For low-carbon pilot cities (stricter environmental regulations): establish special green transformation funds to mitigate early-stage policy-induced costs; facilitate knowledge spillovers from pilot to non-pilot cities through regional cooperation networks; monitor long-term green performance to capture delayed benefits of structural restructuring.

(4)

For resource-based cities: prioritize industrial diversification policies alongside agglomeration strategies; offer fiscal incentives for green service industries and advanced manufacturing; implement tailored environmental standards that encourage gradual decarbonization.

(5)

To strengthen mediating mechanisms: create “industrial upgrading guidance funds” to support high-end green services; build regional green technology transfer platforms to shorten innovation diffusion lags; incorporate green innovation indicators into local government performance evaluations.

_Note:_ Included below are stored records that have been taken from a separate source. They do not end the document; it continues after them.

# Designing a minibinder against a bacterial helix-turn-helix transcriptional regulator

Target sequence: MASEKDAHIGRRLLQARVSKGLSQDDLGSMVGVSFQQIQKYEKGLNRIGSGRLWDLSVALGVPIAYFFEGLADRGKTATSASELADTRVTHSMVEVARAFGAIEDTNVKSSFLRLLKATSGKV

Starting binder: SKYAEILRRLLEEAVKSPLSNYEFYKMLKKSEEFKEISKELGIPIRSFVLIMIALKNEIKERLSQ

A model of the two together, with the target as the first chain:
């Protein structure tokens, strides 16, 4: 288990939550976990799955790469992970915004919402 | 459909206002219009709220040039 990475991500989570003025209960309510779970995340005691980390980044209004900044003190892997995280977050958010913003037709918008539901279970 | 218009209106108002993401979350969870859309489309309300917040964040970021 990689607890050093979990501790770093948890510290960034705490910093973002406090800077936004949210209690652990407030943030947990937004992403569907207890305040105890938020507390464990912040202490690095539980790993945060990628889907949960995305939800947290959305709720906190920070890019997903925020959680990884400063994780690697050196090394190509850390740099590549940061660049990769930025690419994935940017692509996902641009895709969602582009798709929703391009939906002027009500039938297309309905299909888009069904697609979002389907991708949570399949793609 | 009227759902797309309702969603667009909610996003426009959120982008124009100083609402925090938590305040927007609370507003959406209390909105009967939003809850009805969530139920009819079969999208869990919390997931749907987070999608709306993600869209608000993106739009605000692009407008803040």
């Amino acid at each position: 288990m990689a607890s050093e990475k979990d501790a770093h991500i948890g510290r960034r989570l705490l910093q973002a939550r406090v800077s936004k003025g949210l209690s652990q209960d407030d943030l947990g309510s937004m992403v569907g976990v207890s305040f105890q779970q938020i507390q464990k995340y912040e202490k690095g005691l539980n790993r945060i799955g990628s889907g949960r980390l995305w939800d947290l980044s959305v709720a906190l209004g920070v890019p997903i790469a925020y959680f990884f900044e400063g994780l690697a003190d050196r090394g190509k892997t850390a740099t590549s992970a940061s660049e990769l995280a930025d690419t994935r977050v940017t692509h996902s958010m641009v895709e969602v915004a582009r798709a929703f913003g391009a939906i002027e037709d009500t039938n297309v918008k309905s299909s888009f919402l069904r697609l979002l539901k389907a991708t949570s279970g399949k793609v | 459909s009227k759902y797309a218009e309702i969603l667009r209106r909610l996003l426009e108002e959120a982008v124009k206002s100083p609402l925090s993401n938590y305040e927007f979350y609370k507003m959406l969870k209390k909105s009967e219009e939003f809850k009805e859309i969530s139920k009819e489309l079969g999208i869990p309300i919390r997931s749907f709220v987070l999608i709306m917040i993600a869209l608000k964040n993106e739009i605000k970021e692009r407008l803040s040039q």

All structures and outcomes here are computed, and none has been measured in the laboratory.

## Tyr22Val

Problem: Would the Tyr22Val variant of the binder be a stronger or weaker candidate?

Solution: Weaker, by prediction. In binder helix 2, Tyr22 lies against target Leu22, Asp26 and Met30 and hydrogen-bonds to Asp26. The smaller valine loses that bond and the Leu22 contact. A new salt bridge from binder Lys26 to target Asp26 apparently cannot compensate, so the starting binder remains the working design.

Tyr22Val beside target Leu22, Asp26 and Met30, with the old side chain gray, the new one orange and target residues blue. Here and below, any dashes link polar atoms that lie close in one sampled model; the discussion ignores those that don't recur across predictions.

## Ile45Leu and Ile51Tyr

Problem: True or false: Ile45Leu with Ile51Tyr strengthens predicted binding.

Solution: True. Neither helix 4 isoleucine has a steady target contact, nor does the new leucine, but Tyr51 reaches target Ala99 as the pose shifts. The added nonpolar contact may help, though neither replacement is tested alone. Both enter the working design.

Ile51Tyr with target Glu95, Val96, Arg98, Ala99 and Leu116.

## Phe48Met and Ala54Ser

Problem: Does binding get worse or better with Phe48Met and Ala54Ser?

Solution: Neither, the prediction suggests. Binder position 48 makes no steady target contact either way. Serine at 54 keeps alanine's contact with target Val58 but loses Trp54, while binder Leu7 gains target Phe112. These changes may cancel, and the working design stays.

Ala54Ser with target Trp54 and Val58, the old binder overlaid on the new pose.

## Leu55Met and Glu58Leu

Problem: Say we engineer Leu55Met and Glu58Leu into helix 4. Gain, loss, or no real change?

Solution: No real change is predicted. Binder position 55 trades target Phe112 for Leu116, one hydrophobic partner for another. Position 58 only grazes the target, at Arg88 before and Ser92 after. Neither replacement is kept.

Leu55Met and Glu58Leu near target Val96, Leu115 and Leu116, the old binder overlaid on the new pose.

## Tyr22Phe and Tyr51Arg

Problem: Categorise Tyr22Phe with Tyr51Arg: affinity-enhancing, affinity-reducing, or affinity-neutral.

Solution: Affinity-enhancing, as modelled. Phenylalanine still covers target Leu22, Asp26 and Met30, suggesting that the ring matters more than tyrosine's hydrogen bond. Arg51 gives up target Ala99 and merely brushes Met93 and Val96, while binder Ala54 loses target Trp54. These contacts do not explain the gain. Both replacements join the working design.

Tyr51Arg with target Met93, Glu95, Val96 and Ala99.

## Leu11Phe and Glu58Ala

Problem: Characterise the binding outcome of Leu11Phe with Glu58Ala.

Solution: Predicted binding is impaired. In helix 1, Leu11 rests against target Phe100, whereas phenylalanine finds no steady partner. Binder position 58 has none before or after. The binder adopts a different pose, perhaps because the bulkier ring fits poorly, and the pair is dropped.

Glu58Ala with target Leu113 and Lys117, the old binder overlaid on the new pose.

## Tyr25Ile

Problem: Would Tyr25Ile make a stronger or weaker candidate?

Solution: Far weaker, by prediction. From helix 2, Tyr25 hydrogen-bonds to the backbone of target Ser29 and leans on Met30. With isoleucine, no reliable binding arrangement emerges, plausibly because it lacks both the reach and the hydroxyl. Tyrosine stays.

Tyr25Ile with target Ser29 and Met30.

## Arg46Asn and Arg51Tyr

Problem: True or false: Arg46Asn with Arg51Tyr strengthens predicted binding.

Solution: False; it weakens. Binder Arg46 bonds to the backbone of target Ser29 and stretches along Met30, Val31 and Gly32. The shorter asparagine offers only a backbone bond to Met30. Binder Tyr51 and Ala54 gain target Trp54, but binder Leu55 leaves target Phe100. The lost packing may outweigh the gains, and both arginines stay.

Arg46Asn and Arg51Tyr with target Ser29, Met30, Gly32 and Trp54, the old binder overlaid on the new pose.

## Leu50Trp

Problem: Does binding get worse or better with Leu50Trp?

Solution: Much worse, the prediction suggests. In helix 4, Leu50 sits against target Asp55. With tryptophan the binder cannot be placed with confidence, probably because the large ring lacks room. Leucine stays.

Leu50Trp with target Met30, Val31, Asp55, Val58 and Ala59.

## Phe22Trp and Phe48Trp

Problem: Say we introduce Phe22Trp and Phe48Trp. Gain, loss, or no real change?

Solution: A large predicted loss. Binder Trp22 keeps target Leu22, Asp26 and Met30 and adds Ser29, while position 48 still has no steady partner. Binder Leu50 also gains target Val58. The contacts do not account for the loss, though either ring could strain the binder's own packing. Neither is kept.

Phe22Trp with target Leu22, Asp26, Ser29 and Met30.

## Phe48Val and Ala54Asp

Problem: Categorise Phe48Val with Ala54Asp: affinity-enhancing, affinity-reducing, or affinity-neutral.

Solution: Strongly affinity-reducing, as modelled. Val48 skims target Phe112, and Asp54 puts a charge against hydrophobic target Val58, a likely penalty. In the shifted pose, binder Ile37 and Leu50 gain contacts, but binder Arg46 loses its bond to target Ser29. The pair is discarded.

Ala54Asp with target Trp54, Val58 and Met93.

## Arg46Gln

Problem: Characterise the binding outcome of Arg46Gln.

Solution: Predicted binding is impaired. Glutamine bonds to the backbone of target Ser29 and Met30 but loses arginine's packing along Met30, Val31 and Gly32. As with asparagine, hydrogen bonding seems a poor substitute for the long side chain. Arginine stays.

6.3. Limitations and Future Research

This study has several limitations that point to future research directions. First, while we employ lagged variables and instrumental-variable approaches, causal inference could be further strengthened by leveraging quasi-experimental designs or richer micro-level data. Second, the analysis focuses on prefecture-level cities; future work could examine county- or firm-level dynamics to uncover micro-mechanisms. Third, spatial spillover effects between cities are not modeled; spatial econometric techniques could reveal how co-agglomeration in core cities influences neighboring regions’ GDE. Finally, expanding the framework to include moderating variables—such as digital economy development, environmental regulation intensity, or financial support policies—could help explain variations in the U-curve’s slope and turning point across different institutional settings.